> WHAT YOU ARE ASKED TO DO:
What you give back should be exactly the opening lines of the data, ending with the line that contains "The target is" and including it.

> EXCERPTED DATA:
▶

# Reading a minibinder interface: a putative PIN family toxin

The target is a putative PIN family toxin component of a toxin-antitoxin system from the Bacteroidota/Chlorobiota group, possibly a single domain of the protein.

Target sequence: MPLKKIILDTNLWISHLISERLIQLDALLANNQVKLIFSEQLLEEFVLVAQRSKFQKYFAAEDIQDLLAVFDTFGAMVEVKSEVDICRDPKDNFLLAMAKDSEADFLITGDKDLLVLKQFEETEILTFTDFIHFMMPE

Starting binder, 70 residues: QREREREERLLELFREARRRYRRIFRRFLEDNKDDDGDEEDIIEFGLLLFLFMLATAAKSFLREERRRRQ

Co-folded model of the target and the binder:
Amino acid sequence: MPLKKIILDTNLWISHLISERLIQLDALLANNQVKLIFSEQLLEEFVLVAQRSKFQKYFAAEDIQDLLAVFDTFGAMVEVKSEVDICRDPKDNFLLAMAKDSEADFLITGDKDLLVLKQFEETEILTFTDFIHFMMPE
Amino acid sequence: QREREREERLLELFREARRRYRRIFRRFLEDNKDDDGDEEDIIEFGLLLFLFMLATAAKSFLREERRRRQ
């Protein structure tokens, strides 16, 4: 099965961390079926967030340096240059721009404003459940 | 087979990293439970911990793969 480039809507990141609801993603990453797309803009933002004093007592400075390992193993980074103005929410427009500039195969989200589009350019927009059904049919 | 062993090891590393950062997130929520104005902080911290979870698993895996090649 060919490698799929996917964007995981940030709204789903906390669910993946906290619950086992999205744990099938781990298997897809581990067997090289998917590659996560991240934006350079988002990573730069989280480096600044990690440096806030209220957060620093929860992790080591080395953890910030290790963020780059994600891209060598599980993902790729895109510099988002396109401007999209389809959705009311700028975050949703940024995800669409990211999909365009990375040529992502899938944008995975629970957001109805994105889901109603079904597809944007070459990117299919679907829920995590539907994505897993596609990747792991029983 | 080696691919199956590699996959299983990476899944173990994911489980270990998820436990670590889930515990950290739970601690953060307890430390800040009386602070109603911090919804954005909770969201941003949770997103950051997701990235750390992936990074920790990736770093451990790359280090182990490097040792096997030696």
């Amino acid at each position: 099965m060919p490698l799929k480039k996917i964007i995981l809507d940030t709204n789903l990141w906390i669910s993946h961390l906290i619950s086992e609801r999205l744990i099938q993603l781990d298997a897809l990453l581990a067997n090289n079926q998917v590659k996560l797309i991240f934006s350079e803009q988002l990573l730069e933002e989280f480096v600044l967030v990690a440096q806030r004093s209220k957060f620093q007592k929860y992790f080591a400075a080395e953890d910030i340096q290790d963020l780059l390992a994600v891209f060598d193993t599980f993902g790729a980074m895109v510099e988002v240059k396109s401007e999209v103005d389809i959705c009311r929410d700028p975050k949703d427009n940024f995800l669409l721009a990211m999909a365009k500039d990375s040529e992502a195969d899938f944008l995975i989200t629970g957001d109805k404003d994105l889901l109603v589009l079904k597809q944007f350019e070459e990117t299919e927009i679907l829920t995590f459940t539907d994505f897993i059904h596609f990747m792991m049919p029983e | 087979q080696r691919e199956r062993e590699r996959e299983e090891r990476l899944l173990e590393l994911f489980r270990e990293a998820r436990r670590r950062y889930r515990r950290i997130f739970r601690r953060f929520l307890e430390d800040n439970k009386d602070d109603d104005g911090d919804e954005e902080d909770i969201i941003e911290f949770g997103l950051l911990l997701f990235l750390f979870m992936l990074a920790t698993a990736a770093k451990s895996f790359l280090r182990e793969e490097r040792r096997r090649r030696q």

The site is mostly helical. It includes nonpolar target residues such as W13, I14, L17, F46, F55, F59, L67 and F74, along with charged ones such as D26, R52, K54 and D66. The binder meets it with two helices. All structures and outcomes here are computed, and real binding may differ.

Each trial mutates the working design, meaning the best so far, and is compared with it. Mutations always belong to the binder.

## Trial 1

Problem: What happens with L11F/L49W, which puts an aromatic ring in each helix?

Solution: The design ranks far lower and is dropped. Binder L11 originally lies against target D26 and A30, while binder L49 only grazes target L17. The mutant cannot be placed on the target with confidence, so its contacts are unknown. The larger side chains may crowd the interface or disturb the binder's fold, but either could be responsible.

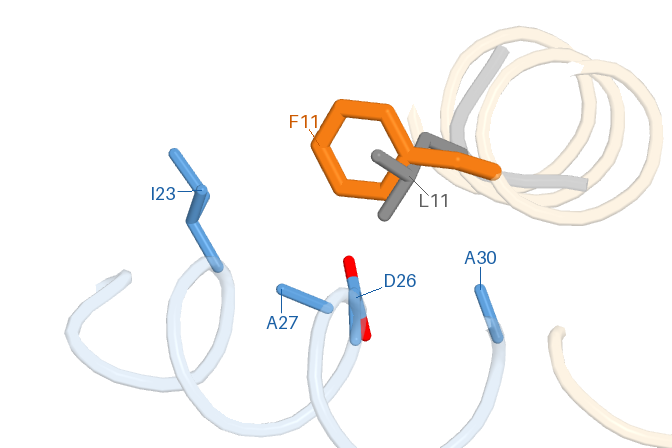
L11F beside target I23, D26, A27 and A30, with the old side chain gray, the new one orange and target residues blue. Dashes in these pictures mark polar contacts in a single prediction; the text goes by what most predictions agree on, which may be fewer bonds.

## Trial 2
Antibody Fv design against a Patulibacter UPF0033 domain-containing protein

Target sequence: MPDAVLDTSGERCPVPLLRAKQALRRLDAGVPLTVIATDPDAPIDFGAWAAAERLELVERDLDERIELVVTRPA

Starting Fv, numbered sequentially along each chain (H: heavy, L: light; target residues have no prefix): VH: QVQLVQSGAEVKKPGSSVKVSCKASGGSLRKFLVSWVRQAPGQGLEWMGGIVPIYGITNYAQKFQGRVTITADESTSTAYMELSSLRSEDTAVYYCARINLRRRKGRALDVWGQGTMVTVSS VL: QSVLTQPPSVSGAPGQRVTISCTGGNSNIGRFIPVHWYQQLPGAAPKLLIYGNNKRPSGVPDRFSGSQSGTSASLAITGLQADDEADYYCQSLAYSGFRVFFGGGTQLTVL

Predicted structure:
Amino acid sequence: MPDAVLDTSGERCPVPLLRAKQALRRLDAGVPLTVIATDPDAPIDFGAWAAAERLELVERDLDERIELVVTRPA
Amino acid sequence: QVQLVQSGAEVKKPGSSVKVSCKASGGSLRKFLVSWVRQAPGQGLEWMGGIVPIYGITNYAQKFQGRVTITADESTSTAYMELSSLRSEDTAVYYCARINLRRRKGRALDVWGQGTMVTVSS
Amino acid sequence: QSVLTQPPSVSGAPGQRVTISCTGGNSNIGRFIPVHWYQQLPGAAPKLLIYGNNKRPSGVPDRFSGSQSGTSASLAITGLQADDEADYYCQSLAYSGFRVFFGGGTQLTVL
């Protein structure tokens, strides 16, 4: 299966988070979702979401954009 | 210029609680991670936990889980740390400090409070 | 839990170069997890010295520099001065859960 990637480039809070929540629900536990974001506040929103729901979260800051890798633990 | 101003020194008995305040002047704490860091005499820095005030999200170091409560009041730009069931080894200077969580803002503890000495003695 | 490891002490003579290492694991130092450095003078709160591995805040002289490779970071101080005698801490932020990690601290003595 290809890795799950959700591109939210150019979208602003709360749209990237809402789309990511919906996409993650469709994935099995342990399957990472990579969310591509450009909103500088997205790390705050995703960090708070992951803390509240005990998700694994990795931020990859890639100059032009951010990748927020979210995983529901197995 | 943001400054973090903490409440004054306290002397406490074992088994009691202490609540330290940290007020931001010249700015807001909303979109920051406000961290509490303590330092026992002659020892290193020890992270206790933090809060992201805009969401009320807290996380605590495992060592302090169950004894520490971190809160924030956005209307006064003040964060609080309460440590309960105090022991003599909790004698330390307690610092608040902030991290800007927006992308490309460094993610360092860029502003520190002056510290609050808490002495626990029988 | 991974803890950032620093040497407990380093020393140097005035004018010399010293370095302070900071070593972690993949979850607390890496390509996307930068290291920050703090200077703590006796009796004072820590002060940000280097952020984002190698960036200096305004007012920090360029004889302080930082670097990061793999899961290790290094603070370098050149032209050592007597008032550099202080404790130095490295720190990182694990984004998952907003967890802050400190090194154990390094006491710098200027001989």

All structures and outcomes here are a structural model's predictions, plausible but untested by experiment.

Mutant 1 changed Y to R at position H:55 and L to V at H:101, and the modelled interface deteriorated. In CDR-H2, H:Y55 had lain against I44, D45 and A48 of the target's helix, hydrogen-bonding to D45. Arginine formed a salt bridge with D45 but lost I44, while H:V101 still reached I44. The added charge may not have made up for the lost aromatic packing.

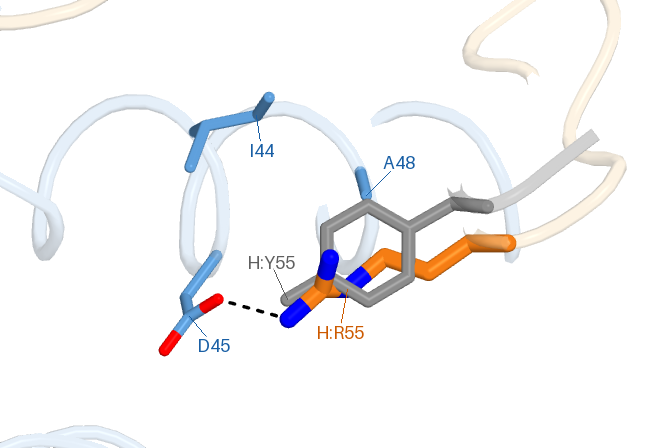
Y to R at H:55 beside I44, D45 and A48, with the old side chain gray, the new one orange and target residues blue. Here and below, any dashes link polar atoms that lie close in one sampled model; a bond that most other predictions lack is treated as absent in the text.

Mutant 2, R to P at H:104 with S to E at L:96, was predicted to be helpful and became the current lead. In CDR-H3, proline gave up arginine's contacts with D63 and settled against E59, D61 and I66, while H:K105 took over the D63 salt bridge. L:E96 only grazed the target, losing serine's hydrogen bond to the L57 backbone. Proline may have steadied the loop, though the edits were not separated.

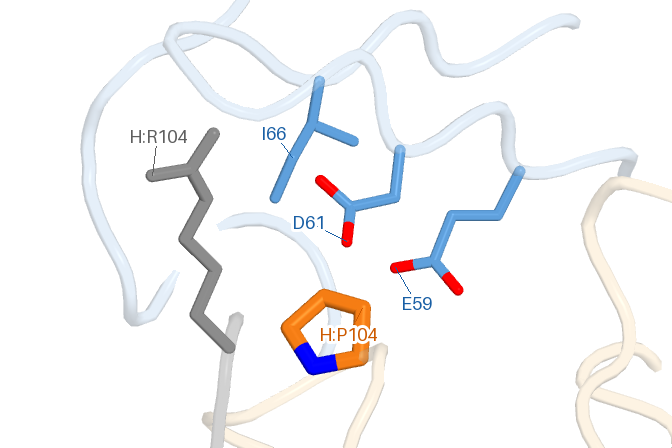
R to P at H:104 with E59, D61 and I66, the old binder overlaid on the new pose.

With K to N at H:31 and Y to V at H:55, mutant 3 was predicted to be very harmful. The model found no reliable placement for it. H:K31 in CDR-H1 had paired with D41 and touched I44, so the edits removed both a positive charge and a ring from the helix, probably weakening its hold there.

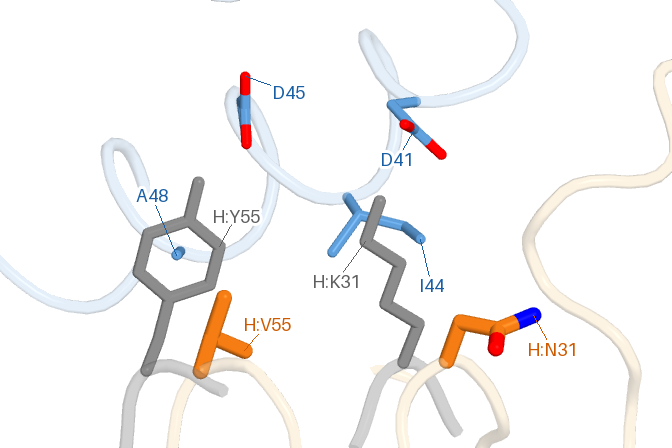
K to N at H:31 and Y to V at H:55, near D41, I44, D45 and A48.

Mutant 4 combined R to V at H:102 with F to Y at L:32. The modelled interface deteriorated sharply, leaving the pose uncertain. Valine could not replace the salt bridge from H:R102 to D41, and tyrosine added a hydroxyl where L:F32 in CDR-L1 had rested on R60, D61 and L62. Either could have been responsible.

◀

> PROBLEM SOLUTION:
# Reading a minibinder interface: a putative PIN family toxin

The target is a putative PIN family toxin component of a toxin-antitoxin system from the Bacteroidota/Chlorobiota group, possibly a single domain of the protein.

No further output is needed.